Pfizer ($PFE) won accelerated approval of Ibrance as a first-line breast cancer treatment in February. Now it says that data in a study of the drug as a second-line treatment was so good that it stopped that study early.
|Pfizer CEO Ian Read|
Already pegged to reach $3 billion to $5 billion in peak sales, it is a drug that CEO Ian Read is hoping will offset some of the pain Pfizer is feeling from generic competition. Pfizer said it is in "discussions with health authorities regarding a regulatory path forward."
ISI Group analyst Mark Schoenebaum told investors today the new info will not do much to boost its sales estimates because most patients will receive Ibrance as a first-line treatment. It does, however, "add to what already appears a strong early launch," he told investors in a note today.
As a first-line treatment, Pfizer's drug is specifically indicated for women whose cancers respond to estrogen receptor but don't express human epidermal growth factor receptor 2 (HER2), and it's to be used in combination with Novartis' ($NVS) oncology drug Femara. It works by inhibiting the enzymes CDK4 and CDK6.
In the study discussed today, Ibrance was used with AstraZeneca's ($AZN) oncology drug Faslodex, a drug that Pfizer would have owned if its $118 billion bid last year for AstraZeneca had not been fought off by the U.K. drugmaker.

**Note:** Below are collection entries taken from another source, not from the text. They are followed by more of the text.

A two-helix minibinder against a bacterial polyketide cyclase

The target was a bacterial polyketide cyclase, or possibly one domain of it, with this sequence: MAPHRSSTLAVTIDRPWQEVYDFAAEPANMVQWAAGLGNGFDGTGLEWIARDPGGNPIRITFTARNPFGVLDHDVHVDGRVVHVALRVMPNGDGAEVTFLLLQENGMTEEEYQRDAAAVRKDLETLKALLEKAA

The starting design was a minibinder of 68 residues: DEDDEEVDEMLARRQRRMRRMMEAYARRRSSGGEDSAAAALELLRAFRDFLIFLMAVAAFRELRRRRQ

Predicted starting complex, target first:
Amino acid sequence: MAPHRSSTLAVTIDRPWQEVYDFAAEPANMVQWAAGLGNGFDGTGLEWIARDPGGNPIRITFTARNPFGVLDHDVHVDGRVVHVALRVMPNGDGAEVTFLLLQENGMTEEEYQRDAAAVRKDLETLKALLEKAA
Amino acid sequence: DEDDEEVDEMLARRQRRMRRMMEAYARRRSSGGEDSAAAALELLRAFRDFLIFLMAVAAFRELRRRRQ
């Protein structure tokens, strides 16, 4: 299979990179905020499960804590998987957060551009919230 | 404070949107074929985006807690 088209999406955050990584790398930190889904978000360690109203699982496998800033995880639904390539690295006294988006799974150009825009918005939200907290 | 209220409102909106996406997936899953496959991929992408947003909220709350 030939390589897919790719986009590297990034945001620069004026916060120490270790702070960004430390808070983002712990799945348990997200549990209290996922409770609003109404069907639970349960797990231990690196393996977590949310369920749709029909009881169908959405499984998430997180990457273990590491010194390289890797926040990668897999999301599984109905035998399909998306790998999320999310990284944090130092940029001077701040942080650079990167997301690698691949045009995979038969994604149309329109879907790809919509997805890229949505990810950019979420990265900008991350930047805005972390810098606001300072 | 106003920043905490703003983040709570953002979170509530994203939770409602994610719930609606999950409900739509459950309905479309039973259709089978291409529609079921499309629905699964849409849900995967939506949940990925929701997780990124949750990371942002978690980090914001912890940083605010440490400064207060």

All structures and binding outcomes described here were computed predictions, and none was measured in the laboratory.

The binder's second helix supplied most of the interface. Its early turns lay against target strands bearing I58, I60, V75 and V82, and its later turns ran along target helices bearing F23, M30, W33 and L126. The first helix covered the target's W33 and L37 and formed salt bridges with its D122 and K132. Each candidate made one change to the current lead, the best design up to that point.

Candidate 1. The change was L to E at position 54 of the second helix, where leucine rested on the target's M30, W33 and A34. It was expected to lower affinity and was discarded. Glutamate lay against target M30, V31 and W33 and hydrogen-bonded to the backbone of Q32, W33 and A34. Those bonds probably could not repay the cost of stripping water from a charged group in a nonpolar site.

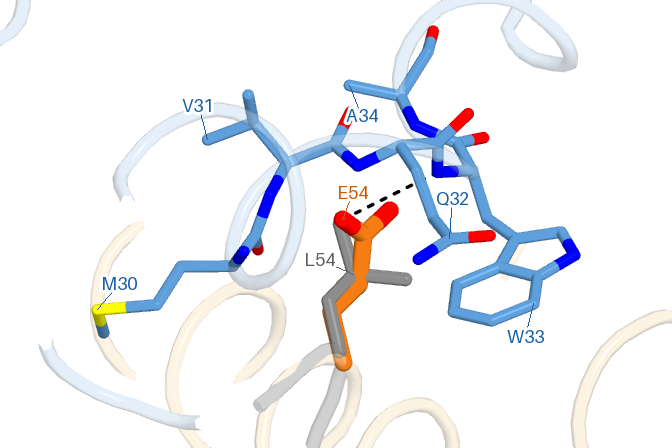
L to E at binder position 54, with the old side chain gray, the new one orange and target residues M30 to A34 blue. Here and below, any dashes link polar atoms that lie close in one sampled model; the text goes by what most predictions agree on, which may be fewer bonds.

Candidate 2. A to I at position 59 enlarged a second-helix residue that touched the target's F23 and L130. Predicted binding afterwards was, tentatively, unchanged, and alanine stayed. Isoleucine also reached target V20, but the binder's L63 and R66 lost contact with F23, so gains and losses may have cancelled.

A big part of that pursuit was to grab AstraZeneca's pipeline of immuno-oncology candidates.
Ibrance's early approval gave Pfizer its first significant success since moving on from the AstraZeneca fiasco and put Pfizer's drug out front of other CDK inhibitors being developed by competitors including Eli Lilly ($LLY) and Novartis.

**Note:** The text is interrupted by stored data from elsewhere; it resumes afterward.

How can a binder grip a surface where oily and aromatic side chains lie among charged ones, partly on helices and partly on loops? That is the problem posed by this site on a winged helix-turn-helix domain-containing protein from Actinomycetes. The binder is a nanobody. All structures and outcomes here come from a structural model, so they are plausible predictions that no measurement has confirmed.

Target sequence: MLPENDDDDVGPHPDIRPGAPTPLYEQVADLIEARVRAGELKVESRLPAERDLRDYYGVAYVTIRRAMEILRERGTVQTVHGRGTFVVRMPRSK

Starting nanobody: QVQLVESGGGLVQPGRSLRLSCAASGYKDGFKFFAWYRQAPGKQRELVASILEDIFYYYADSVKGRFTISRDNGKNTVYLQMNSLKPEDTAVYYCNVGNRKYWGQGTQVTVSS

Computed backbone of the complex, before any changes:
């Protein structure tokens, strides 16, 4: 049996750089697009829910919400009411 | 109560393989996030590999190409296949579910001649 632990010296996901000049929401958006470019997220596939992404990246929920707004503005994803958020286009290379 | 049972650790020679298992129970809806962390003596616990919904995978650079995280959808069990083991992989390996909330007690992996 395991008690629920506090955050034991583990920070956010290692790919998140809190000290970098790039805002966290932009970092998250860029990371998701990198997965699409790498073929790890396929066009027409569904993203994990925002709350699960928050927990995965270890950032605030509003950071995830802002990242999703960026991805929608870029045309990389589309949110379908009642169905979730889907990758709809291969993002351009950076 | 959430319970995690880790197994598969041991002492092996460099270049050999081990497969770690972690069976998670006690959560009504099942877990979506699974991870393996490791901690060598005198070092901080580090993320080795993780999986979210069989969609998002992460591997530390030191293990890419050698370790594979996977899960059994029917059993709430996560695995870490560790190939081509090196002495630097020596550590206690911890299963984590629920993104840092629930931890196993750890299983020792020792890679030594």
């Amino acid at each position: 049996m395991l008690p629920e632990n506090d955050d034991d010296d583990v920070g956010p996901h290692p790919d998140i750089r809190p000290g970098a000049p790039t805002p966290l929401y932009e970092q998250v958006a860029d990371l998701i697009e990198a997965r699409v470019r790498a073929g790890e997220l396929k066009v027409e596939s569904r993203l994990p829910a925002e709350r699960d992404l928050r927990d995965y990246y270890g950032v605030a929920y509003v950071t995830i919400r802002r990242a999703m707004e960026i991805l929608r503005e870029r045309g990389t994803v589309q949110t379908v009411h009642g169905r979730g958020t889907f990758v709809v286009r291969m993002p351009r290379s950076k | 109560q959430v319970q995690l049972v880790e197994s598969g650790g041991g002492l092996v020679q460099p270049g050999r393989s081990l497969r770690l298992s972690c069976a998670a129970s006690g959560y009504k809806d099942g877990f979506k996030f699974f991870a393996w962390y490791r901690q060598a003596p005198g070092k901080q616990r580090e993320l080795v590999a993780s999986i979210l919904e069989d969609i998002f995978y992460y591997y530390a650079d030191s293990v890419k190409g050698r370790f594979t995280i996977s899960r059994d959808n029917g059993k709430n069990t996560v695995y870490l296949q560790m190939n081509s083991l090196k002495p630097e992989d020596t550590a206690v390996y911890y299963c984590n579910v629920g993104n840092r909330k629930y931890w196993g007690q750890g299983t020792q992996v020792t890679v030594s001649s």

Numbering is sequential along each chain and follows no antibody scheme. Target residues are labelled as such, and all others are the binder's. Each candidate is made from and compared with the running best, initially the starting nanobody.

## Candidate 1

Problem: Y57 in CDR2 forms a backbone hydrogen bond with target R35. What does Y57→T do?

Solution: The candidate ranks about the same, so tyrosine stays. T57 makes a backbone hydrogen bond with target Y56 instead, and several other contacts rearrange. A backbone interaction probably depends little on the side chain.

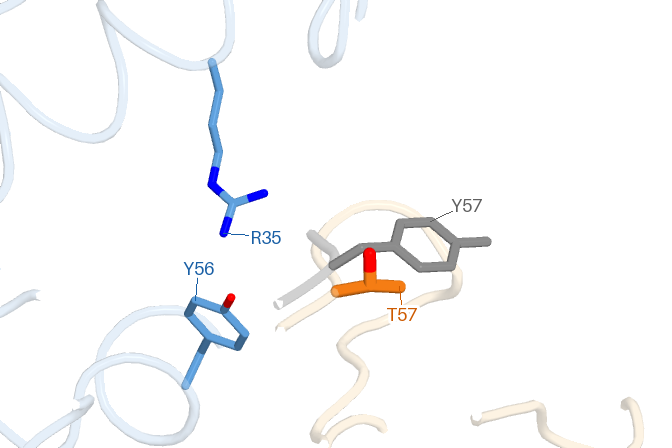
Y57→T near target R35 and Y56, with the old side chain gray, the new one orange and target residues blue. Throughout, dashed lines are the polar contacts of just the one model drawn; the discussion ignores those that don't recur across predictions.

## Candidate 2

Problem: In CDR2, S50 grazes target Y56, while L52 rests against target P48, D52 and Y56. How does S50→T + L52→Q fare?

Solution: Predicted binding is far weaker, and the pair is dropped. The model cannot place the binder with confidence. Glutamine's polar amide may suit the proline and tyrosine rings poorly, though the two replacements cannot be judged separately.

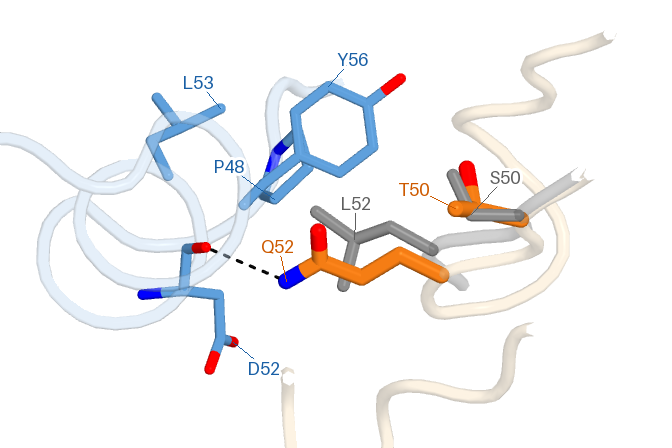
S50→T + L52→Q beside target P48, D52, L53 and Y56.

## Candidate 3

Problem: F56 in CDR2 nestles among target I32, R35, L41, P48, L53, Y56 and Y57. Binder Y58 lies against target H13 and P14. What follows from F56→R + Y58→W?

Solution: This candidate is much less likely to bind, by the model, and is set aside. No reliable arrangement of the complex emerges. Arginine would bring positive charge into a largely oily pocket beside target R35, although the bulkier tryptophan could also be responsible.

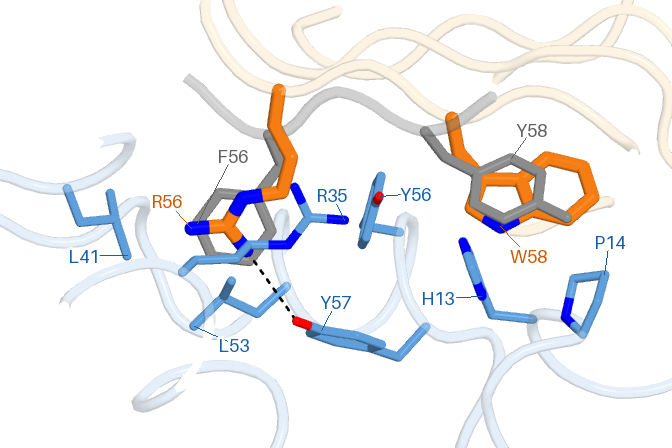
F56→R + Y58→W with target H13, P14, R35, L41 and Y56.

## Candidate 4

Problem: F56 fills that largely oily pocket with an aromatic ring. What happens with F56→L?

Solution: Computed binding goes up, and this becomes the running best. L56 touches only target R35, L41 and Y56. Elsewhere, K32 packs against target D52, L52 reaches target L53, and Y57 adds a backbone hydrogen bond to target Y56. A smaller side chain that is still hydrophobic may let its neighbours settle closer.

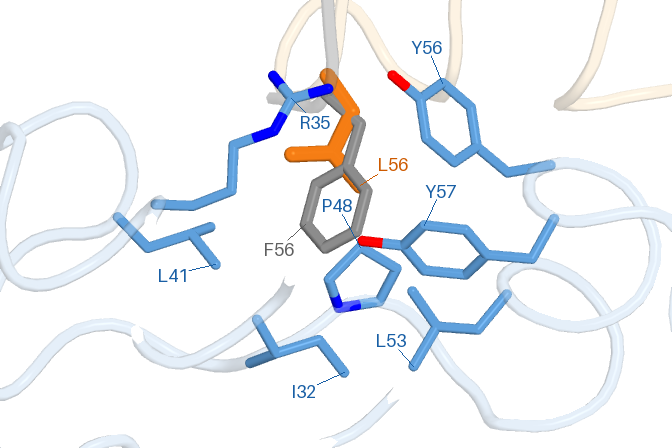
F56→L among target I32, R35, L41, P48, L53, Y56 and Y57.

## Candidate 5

|Pfizer oncology CMO Mace Rothenberg|
In a statement today, Pfizer's Chief Medical Officer for Oncology, Dr. Mace Rothenberg, said, "The results of this trial are especially important because they help us understand the potential of Ibrance to improve outcomes in patients with this difficult to treat cancer."
The results will also help Pfizer understand the revenue potential for the cancer drug. Its oncology meds, along with vaccines, were the two bright spots Read pointed to for 2015 earlier this year in what was an otherwise tepid sales forecast, one that came in $3 billion less than 2014 revenue. Read specifically called out Ibrance as one of the products for which he had big expectations.